#opg $OPG @OpenGradient
I tried using just one AI app for everything for a week, from asking sensitive questions, generating images, to switching models at will, to see what’s left about me in the system by the weekend. That app is OpenGradient Chat. The results made me rethink my perspective on privacy in AI.
On Day 1, I tested the platform's foundation. Every other AI assistant asks you to trust a lengthy privacy policy that no one reads. OpenGradient backs its promise with mathematical proof, encrypting messages right on the device, stripping identity before hitting the model.
On Day 3, I tried Image Studio, generating images through Gemini, ByteDance, and xAI simultaneously. The same layer of privacy applies to all three, no model gets preferential data collection.
On Day 5, I switched from Claude Fable 5, the tightest model, to Nous Hermes, a model with no content guardrails. Two opposing philosophies, both in the same list, with the same layer of encryption.
By the weekend, I looked back at the usage log.
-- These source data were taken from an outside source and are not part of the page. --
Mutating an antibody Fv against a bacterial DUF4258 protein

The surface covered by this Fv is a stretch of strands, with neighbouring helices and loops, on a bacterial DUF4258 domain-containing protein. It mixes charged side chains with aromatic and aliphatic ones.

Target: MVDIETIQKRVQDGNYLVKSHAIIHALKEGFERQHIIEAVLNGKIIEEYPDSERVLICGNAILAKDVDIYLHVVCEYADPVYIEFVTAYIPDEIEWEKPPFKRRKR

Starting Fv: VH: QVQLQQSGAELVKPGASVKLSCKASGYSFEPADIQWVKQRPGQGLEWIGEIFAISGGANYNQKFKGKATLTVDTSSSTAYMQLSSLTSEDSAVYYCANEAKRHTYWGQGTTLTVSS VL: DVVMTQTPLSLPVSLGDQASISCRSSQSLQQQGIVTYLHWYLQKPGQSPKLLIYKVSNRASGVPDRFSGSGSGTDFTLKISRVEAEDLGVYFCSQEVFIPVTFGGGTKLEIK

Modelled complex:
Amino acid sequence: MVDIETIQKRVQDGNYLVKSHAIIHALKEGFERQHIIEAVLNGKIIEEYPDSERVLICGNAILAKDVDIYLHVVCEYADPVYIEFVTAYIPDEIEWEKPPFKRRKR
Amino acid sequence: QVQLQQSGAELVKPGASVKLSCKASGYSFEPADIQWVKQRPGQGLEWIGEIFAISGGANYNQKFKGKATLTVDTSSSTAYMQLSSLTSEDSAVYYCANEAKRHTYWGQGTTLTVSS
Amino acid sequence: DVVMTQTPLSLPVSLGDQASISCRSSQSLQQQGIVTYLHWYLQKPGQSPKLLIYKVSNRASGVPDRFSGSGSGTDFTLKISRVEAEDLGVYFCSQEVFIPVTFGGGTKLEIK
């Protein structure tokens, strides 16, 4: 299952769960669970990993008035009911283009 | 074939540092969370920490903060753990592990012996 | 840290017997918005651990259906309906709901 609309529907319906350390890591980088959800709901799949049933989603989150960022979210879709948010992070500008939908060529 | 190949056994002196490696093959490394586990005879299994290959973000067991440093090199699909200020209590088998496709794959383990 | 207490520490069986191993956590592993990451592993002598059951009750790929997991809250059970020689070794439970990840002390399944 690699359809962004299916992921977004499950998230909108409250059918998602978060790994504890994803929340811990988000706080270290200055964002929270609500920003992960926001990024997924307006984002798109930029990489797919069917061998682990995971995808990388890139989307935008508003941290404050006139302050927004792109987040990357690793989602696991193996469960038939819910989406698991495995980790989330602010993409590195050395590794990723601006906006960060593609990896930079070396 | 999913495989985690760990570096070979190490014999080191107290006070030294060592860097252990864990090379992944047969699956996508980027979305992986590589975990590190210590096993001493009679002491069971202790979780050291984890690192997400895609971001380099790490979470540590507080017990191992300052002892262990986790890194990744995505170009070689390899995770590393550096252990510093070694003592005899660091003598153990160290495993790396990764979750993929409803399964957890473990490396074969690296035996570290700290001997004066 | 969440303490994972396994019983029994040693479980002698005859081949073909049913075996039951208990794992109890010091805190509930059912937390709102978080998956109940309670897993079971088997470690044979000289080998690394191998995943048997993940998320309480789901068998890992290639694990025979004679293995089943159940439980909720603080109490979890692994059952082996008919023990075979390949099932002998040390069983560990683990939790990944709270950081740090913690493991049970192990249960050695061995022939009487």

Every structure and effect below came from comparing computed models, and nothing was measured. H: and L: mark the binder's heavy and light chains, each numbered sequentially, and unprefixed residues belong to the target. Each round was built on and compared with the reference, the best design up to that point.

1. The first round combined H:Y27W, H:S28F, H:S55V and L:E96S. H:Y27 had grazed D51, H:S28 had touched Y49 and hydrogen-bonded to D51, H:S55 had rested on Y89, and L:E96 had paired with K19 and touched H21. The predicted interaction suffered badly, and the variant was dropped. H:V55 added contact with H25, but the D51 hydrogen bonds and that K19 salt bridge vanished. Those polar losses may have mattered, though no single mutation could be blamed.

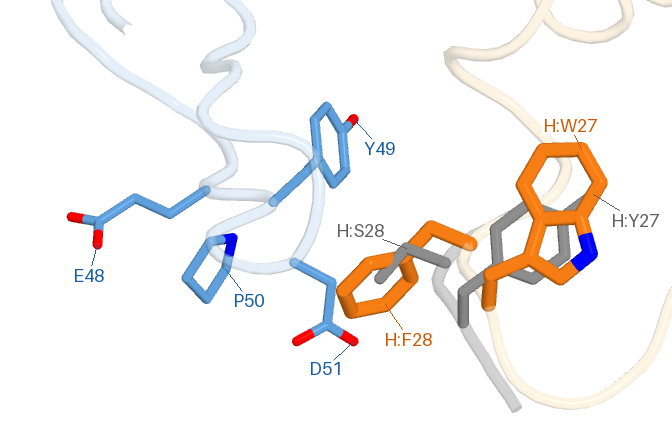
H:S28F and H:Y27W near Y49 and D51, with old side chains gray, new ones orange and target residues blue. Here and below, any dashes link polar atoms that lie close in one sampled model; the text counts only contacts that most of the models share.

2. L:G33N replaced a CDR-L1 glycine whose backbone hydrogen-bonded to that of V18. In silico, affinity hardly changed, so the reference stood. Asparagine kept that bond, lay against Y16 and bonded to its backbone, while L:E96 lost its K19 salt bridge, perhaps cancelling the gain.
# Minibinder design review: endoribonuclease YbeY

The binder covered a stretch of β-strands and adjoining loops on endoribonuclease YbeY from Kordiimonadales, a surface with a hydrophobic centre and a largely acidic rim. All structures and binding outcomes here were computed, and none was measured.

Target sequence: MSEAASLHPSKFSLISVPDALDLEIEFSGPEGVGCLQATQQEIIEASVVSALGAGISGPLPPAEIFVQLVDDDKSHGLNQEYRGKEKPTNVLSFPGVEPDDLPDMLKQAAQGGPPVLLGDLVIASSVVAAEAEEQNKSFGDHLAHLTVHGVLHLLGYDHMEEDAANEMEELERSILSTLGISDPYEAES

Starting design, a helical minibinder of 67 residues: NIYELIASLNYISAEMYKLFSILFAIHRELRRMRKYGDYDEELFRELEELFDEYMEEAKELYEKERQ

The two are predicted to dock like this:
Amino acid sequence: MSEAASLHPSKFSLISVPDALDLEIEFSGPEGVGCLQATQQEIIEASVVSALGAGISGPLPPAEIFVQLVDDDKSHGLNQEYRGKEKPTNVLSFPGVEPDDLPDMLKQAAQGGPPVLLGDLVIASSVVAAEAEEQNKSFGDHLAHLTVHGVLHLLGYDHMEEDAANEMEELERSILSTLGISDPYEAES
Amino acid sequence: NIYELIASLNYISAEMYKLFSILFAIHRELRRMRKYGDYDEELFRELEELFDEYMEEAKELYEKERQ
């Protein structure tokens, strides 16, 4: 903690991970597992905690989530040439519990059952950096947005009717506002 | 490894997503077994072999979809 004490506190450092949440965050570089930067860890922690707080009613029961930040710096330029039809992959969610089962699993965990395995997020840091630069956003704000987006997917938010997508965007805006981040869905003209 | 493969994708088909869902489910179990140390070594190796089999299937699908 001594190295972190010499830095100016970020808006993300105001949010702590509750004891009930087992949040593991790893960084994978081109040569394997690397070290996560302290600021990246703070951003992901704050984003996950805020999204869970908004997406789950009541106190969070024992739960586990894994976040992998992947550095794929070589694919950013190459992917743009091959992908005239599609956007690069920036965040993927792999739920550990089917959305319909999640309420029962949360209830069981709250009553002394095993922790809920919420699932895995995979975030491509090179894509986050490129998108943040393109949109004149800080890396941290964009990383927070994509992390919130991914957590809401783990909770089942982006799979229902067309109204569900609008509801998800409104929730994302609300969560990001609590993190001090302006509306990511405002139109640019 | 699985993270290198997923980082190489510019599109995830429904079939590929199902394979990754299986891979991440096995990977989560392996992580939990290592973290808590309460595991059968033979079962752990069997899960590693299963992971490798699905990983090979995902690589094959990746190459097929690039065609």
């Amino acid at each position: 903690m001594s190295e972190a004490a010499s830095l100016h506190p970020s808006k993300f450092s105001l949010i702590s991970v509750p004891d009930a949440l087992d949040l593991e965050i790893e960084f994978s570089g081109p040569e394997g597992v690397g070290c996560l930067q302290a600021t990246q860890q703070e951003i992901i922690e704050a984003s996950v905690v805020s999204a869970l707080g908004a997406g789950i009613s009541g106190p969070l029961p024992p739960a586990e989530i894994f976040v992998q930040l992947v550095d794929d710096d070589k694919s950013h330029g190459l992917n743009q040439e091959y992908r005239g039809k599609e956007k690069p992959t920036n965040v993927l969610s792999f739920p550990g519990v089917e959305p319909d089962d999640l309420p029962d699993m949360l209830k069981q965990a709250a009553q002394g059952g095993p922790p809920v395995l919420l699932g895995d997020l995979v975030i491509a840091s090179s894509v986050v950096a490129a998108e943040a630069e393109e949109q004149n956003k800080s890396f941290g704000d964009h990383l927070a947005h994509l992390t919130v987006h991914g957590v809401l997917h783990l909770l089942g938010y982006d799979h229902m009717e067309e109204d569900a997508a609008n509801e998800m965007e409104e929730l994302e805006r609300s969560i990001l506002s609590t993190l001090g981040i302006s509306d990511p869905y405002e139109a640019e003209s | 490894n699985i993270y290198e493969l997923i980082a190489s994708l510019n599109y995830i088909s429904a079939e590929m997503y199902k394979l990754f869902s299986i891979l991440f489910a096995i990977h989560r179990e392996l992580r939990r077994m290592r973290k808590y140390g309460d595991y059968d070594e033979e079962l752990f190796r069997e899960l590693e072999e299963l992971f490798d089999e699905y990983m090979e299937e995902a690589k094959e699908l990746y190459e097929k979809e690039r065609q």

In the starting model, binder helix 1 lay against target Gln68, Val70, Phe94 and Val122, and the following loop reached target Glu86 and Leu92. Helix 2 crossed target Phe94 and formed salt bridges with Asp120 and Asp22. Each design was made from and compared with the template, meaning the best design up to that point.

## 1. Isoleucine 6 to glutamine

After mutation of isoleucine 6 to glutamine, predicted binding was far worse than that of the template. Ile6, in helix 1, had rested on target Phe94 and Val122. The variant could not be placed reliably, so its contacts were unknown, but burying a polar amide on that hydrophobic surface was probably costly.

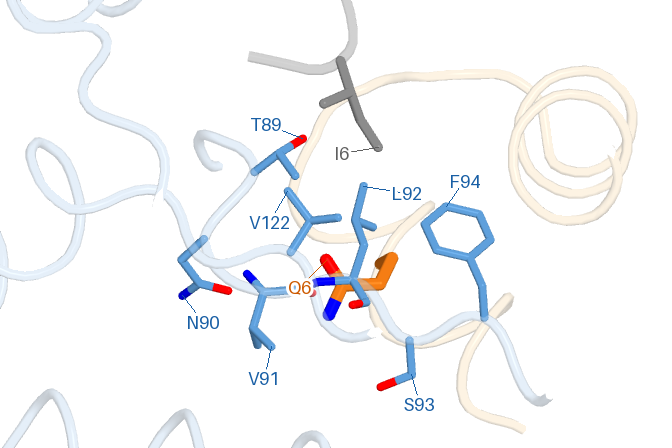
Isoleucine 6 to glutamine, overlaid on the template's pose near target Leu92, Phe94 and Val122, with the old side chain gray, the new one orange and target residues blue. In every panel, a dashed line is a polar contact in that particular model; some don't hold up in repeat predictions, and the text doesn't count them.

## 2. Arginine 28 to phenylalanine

Every credit I bought and used on OpenGradient Chat counts towards eligibility for the S2 OPG airdrop, no extra steps required, just using the app as usual.
What surprised me the most is that four things I thought were separate—privacy proof, multi-model image generation, dual censorship chat, and airdrop eligibility—are all just manifestations of the same infrastructure layer. Switching models doesn’t change privacy. Changing features doesn’t alter the protection mechanisms.
The question I’m keeping an eye on is whether, as OpenGradient adds more models and features, that common foundational layer can maintain this consistency.
I tried using just one AI app for everything for a week, from asking sensitive questions, generating images, to switching models at will, to see what’s left about me in the system by the weekend. That app is OpenGradient Chat. The results made me rethink my perspective on privacy in AI.
On Day 1, I tested the platform's foundation. Every other AI assistant asks you to trust a lengthy privacy policy that no one reads. OpenGradient backs its promise with mathematical proof, encrypting messages right on the device, stripping identity before hitting the model.
On Day 3, I tried Image Studio, generating images through Gemini, ByteDance, and xAI simultaneously. The same layer of privacy applies to all three, no model gets preferential data collection.
On Day 5, I switched from Claude Fable 5, the tightest model, to Nous Hermes, a model with no content guardrails. Two opposing philosophies, both in the same list, with the same layer of encryption.
By the weekend, I looked back at the usage log. Every credit I bought and used on OpenGradient Chat counts towards eligibility for the S2 OPG airdrop, no extra steps required, just using the app as usual.
What surprised me the most is that four things I thought were separate—privacy proof, multi-model image generation, dual censorship chat, and airdrop eligibility—are all just manifestations of the same infrastructure layer. Switching models doesn’t change privacy. Changing features doesn’t alter the protection mechanisms.
The question I’m keeping an eye on is whether, as OpenGradient adds more models and features, that common foundational layer can maintain this consistency.